Il problema si pone anche dal lato di chi ha abbandonato la lotta armata e ora trova inevitabilmente grandi difficoltà a reinserirsi nella società: «Alcuni hanno lasciato i gruppi ribelli – conferma l’arcivescovo – ma non possono rientrare nelle loro comunità. Ci stiamo interrogando su come aiutarli a ricominciare una nuova vita e a rinunciare definitivamente al conflitto». Sono tanti i temi e tante le fatiche che verranno condivise anche con papa Leone XIV. Tutta la popolazione dell’Ovest del Camerun lo aspetta con una speranza grande nel cuore: «Per noi è come Dio che viene in aiuto al suo popolo…».
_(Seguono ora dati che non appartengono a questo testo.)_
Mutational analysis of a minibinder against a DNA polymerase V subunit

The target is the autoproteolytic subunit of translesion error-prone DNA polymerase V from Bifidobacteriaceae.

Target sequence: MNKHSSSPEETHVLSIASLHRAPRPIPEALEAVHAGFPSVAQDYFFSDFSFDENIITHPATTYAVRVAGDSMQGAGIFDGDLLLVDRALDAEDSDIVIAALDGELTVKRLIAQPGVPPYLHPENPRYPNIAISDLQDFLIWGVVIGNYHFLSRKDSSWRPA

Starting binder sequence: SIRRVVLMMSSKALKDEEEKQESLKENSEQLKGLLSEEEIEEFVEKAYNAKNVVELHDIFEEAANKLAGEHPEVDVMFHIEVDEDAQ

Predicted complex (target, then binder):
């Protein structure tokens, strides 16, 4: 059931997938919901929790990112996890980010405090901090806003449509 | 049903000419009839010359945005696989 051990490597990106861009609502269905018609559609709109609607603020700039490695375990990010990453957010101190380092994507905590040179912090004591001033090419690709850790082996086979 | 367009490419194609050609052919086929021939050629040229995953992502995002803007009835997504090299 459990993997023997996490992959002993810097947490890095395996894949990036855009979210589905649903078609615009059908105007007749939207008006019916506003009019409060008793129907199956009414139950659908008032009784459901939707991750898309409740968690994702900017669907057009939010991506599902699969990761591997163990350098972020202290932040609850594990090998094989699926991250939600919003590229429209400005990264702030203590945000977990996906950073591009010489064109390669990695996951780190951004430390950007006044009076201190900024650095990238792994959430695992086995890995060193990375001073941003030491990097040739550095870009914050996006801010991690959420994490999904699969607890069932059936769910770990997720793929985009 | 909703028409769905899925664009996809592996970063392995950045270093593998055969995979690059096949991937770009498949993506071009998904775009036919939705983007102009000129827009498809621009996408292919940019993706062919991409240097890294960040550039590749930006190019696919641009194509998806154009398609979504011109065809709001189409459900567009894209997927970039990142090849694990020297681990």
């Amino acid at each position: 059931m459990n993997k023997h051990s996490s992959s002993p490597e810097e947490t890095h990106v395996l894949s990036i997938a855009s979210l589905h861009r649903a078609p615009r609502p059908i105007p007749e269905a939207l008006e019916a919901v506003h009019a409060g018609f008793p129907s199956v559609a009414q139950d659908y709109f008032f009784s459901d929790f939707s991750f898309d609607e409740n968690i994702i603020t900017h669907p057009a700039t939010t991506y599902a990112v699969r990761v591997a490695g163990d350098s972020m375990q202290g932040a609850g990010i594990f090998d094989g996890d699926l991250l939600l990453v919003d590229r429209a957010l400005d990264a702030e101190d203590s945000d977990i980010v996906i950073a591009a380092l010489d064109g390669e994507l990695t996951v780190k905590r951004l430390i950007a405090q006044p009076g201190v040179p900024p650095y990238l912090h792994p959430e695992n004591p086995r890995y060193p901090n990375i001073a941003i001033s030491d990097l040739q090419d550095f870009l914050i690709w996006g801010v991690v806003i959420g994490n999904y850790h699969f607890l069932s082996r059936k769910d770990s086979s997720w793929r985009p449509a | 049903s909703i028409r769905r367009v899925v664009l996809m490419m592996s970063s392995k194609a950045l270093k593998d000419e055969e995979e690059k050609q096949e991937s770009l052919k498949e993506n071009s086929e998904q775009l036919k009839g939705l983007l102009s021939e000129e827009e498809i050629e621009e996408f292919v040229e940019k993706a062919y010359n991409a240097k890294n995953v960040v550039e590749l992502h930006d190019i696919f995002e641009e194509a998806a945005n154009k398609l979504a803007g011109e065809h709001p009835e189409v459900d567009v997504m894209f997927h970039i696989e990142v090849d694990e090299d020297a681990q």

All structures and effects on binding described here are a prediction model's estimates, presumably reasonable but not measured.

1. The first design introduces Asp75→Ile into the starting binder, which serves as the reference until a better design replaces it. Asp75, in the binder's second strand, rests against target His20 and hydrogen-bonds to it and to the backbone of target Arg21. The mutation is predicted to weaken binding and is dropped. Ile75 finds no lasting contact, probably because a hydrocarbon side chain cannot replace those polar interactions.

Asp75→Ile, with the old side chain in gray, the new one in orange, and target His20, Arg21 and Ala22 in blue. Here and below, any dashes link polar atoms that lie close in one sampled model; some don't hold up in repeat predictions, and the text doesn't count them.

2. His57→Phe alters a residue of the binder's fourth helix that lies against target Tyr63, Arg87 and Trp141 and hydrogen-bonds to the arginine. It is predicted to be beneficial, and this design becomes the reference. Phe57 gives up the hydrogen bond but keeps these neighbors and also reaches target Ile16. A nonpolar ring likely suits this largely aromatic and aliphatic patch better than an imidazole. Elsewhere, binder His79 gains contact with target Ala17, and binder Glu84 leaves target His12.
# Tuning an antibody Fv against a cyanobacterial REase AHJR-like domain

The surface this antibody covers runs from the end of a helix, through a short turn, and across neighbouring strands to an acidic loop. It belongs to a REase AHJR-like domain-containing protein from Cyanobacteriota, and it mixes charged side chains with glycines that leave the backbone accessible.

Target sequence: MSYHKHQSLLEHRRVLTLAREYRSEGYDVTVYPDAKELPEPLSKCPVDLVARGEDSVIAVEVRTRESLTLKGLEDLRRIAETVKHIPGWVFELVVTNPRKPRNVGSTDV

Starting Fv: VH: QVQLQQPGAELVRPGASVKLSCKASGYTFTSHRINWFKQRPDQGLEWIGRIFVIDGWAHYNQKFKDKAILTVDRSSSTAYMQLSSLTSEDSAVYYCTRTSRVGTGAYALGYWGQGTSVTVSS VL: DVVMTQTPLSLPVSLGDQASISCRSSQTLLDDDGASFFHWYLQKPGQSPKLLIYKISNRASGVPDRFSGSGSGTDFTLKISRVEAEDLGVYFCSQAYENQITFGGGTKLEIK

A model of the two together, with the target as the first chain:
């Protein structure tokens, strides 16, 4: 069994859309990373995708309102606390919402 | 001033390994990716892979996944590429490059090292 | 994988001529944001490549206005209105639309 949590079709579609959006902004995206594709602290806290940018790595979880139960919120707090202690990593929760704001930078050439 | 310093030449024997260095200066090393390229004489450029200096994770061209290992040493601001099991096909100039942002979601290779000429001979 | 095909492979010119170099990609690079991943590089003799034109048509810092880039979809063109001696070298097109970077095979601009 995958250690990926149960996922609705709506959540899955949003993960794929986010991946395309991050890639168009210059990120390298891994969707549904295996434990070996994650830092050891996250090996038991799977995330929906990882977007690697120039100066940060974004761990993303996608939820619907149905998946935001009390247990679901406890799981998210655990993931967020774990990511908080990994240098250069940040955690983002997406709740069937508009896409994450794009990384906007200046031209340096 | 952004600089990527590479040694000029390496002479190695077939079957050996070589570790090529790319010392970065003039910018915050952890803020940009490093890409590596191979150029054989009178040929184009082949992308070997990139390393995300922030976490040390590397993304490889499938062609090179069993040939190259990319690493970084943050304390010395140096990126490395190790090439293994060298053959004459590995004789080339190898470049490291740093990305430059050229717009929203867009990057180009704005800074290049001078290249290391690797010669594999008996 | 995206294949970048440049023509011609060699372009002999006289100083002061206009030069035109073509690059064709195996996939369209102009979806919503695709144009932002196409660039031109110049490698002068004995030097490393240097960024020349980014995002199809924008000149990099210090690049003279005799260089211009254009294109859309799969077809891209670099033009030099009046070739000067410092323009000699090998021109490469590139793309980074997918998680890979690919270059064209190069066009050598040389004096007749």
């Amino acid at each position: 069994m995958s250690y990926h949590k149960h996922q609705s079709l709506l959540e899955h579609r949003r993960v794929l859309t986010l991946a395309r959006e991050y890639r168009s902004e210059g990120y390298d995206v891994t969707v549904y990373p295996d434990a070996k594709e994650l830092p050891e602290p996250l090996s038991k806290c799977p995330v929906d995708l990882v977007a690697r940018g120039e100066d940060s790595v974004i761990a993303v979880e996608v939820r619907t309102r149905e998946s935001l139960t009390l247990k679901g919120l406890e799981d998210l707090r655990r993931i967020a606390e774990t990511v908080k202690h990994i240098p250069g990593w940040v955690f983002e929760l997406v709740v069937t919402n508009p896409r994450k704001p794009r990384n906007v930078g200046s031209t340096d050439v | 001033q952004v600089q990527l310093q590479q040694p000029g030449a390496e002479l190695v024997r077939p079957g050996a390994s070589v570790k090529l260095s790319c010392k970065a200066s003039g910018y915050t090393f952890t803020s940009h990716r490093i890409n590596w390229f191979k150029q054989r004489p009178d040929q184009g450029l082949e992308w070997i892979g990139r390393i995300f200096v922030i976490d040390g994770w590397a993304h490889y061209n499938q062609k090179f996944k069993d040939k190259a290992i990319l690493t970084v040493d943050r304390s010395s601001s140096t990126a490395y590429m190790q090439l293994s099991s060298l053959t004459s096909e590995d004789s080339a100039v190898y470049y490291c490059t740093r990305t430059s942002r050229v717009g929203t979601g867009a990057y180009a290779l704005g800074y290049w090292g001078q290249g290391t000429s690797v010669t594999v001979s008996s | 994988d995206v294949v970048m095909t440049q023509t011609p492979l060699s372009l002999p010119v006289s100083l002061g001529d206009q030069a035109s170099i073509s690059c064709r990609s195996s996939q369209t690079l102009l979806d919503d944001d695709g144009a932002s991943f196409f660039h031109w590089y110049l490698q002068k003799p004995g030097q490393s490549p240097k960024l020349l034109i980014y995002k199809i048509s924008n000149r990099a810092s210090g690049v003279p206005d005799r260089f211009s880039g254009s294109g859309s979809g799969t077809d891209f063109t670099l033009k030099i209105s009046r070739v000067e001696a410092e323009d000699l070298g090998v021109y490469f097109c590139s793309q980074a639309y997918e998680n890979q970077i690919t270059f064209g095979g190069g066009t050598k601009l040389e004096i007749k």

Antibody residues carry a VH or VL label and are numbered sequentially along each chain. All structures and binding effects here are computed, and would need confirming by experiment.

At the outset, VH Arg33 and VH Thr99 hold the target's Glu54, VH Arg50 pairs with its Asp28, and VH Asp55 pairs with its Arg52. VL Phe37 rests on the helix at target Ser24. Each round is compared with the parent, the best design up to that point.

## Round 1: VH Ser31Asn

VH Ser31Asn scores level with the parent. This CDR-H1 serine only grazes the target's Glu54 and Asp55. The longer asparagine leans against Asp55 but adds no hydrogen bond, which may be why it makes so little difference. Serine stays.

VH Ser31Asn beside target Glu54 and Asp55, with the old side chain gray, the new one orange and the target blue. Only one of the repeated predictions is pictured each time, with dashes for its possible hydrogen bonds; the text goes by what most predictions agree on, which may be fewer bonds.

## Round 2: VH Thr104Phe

Qualcuno avrebbe preferito che questo viaggio si facesse in condizioni di maggiore sicurezza. «Il Papa – taglia corto l’arcivescovo – viene al momento giusto, come un pastore che si prende cura delle sue pecore che stanno soffrendo. Viene per dare cibo a coloro che hanno fame, per dar da bere a coloro che hanno sete. Fa il suo lavoro di buon pastore». Anche a chi sosteneva che il Pontefice non sarebbe dovuto andare in Camerun tout court, l’arcivescovo risponde senza giri di parole: «Chi dice che non doveva venire ha motivi politici e non pensa alla popolazione che soffre, pensa solo ai propri interessi». Le polemiche, tuttavia, sembrano superate. Quello che si respira oggi è un clima di grande gioia e di attesa per la quarta visita di un Papa in questo Paese. Gioia e attesa cariche di particolare emozione e commozione soprattutto a Bamenda.